Instructions for users
If you are using the modules environment then
you just need to load the appropriate module. It will probably be loaded for you
already. The name of the
of the module is pgi (pgi64 for 64-bit compilers where
available). The compilers are pgf95 (PGI 6.X and up
release only), pgf90, pgf77, pgcc,
pgCC, and pghpf.
There are usually multiple versions of the compiler installed on any given
machine, as new versions tend not to compile some older codes. If you
are on a machine with
modules (most of them) you can easily switch between different versions (see the modules documentation) and can stop reading here.
If not, then you
need to set things up by hand as follows:
With most versions of Portland you need to do three things: set
PGI to be the location of the installation directory, and set
PATH and MANPATH to contain the appropriate directory.
The install directory will be in the usual place: under
/usr/local/. There are two possibilities for the naming scheme for the
PGI directory itself. PGI used to have to be installed into a different
directory tree for each version if you wanted to have multiple versions on
a system.

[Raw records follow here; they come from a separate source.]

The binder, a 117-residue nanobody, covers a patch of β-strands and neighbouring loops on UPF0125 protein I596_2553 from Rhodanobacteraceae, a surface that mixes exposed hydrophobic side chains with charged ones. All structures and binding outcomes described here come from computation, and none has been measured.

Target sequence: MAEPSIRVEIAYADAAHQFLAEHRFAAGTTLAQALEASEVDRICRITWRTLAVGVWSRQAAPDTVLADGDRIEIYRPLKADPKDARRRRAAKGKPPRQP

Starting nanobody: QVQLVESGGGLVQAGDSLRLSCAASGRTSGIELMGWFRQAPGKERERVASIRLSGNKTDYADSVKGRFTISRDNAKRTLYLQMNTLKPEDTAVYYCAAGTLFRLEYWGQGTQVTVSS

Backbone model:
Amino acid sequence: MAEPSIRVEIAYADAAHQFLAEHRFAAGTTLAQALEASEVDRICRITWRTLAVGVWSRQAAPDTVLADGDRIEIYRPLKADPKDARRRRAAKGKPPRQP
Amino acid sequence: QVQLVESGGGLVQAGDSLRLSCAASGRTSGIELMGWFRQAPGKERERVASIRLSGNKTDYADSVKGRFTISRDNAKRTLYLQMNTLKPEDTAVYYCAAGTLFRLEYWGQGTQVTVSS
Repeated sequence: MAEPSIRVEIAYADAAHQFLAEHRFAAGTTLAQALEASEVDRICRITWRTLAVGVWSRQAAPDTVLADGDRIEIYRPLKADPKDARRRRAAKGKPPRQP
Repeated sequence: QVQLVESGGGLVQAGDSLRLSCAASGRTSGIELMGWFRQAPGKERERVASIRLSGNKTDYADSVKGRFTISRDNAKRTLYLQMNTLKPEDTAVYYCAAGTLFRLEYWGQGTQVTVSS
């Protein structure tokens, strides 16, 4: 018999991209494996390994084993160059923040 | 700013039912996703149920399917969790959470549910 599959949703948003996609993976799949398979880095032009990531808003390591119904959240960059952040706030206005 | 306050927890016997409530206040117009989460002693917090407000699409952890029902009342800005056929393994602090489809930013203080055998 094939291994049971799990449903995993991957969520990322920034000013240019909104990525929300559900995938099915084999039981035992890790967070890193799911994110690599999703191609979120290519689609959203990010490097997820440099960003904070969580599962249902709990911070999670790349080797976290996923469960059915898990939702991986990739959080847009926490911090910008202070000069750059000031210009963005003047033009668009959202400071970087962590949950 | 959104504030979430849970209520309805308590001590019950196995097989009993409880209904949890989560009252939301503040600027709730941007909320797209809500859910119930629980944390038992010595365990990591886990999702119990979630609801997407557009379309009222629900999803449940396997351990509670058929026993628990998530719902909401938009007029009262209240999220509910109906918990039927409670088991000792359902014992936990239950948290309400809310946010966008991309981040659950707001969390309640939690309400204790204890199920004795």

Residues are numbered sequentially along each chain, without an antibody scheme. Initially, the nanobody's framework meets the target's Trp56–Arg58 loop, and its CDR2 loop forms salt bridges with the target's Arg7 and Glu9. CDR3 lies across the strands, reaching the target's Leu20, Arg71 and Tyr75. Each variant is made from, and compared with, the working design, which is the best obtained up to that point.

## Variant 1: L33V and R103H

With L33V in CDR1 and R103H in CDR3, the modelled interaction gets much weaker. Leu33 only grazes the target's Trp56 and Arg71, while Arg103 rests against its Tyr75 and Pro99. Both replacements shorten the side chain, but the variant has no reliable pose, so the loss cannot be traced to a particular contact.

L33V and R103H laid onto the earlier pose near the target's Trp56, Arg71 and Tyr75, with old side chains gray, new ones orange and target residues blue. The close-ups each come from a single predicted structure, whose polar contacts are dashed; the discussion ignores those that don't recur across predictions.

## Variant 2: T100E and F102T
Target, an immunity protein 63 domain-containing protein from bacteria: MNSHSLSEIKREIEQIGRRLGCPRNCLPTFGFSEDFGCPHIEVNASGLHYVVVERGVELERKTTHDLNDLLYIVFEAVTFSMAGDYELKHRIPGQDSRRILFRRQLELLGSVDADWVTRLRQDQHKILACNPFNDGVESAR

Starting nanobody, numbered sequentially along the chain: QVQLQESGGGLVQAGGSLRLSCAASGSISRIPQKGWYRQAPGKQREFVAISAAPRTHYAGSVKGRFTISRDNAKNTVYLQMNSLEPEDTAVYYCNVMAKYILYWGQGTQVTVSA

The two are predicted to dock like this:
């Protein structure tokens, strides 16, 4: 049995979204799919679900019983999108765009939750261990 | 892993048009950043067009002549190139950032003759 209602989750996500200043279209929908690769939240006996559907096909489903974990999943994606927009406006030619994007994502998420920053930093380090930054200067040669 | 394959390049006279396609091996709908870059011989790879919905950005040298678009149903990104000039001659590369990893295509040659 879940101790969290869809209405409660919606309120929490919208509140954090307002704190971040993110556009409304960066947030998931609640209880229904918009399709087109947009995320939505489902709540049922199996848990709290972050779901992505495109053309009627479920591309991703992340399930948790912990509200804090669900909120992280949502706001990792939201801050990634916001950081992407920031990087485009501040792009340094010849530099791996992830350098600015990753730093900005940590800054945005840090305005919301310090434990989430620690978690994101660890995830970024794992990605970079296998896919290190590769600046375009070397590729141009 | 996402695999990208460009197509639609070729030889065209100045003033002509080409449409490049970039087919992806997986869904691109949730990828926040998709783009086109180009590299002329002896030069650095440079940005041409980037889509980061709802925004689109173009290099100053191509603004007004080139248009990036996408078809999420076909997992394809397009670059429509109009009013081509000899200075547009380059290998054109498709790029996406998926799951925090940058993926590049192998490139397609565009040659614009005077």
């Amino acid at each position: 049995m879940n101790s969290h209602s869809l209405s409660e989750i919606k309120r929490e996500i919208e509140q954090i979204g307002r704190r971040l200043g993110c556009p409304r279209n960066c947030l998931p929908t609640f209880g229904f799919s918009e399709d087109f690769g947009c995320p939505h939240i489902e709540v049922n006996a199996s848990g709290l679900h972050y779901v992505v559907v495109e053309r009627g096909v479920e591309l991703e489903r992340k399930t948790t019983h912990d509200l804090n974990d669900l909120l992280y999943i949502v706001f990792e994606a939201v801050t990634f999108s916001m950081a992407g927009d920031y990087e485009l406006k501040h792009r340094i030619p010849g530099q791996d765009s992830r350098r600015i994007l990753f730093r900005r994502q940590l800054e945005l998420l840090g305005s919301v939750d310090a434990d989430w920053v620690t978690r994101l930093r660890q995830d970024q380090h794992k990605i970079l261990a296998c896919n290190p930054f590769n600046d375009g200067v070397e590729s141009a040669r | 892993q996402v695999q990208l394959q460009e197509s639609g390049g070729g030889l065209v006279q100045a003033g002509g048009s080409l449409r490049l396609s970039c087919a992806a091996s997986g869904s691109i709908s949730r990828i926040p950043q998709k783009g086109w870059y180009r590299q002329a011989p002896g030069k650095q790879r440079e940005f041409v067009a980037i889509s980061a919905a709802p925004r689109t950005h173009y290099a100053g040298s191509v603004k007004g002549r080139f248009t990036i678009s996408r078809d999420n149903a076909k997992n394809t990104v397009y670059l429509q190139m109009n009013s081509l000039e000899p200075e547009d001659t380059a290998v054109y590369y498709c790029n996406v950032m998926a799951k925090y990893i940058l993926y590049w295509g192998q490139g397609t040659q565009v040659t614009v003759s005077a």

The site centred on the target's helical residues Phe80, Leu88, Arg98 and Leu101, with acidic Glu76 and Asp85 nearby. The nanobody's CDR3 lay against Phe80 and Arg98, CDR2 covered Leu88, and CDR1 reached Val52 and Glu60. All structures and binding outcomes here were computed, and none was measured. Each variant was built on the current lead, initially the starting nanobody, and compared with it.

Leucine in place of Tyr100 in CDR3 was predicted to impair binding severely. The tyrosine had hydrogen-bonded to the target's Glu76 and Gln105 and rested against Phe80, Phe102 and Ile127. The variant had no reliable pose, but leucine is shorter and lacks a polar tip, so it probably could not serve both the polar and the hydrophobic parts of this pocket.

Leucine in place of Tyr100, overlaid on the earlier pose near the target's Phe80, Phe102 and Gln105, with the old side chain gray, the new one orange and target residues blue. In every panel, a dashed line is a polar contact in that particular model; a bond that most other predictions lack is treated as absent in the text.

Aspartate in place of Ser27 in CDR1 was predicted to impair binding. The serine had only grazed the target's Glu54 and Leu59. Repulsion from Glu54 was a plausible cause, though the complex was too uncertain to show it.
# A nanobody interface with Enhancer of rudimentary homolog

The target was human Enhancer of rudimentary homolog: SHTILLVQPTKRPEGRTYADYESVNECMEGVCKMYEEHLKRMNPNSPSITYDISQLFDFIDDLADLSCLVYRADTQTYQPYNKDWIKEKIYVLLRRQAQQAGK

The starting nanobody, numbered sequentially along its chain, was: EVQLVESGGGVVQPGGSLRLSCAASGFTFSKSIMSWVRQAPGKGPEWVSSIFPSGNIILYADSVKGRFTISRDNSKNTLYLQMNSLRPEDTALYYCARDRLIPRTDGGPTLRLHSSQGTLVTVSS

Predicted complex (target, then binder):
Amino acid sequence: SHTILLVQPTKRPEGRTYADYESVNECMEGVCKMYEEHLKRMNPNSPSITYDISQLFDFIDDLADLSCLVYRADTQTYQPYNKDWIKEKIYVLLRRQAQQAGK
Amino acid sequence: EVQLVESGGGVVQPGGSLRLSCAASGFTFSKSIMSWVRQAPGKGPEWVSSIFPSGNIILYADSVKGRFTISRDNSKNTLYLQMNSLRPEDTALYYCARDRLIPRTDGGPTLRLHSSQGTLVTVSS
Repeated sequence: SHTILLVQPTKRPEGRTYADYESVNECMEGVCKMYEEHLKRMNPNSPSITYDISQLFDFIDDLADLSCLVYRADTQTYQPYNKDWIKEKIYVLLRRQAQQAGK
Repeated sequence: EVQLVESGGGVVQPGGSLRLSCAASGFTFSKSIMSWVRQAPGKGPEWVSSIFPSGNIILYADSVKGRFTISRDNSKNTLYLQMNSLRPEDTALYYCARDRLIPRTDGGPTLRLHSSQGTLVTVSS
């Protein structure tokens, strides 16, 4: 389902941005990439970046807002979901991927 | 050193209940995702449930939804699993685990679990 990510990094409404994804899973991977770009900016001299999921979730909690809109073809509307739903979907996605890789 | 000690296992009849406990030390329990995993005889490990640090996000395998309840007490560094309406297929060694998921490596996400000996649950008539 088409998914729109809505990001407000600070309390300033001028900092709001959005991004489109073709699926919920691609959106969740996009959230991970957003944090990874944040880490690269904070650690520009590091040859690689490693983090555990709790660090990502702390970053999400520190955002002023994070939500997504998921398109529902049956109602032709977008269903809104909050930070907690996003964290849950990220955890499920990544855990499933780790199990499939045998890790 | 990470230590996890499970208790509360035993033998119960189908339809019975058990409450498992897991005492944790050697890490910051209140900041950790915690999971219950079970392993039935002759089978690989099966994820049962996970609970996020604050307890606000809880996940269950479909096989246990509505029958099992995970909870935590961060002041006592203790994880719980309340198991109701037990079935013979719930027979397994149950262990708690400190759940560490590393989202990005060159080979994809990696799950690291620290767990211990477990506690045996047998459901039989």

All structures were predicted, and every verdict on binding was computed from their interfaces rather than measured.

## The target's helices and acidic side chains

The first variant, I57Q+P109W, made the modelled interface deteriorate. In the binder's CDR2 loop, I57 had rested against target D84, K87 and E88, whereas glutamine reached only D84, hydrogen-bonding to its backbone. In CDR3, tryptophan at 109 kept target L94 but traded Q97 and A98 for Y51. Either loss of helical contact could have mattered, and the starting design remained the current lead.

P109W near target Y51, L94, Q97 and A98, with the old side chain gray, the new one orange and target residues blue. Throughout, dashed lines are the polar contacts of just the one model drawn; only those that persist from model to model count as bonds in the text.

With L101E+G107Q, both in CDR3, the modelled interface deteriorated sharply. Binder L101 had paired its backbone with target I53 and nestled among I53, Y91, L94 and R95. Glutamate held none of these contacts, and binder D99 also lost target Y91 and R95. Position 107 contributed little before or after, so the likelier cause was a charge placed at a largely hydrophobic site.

With version 5.0 the install tree structure changed so that
multiple versions from 5.0 up could go into a common directory. On servers
which have versions lower than 5.0 installed there are therefore separate
pgi (ie version 4), pgi5 (containing 5.0, 5.1, and 5.2)
and pgi6 directories. On servers without version 4 all versions
are just installed into the pgi directory.
Set PGI to the appropriate directory identified above (this
variable is not needed
for version 5.2, but seems to do no harm). Now, for
versions 5.0 and above, look
in $PGI/linux86 (or $PGI/linux86-64 if using 64-bit
compilers). There will be a directory in there for each version of the
compiler that is installed. Set PATH to contain the bin
subdirectory of the directory for the version you want to use, and
MANPATH to contain the man subdirectory.
You should never need to fiddle with the licence settings, because the compiler looks in $PGI/license.dat to find its licence server and that should be set up correctly. However recent versions of the compiler use the LM_LICENSE_FILE variable which is also used by the Intel compiler. For Portland, this should point to the filename not the licence server.
Documentation
The compiler comes with manpages. You may need to load the module to make
the manpage available. However most of the documentation is in HTML and
PDF form in the doc subdirectory of the compiler's install
directory. You will have to use a web browser or PDF reader to view it. A
good place to start is the file index.htm. Portland also provide
an excellent FAQ on
the web. There are paper copies of the documentation for certain older
versions of the compiler in room 3.73 that can be borrowed.
Admin notes
Installing
Portland comes with an installer script which is usually well-behaved. Run
it, point it at the location you want the compiler to be installed at (on
workstations /usr/local/shared/image/{i386,x86_64}/pgi) and tell
it to install the ACML and MPI too if it asks. I don't usually agree to the
option to make the files readonly as in the past this has had the
surprising effect of making them world-writable.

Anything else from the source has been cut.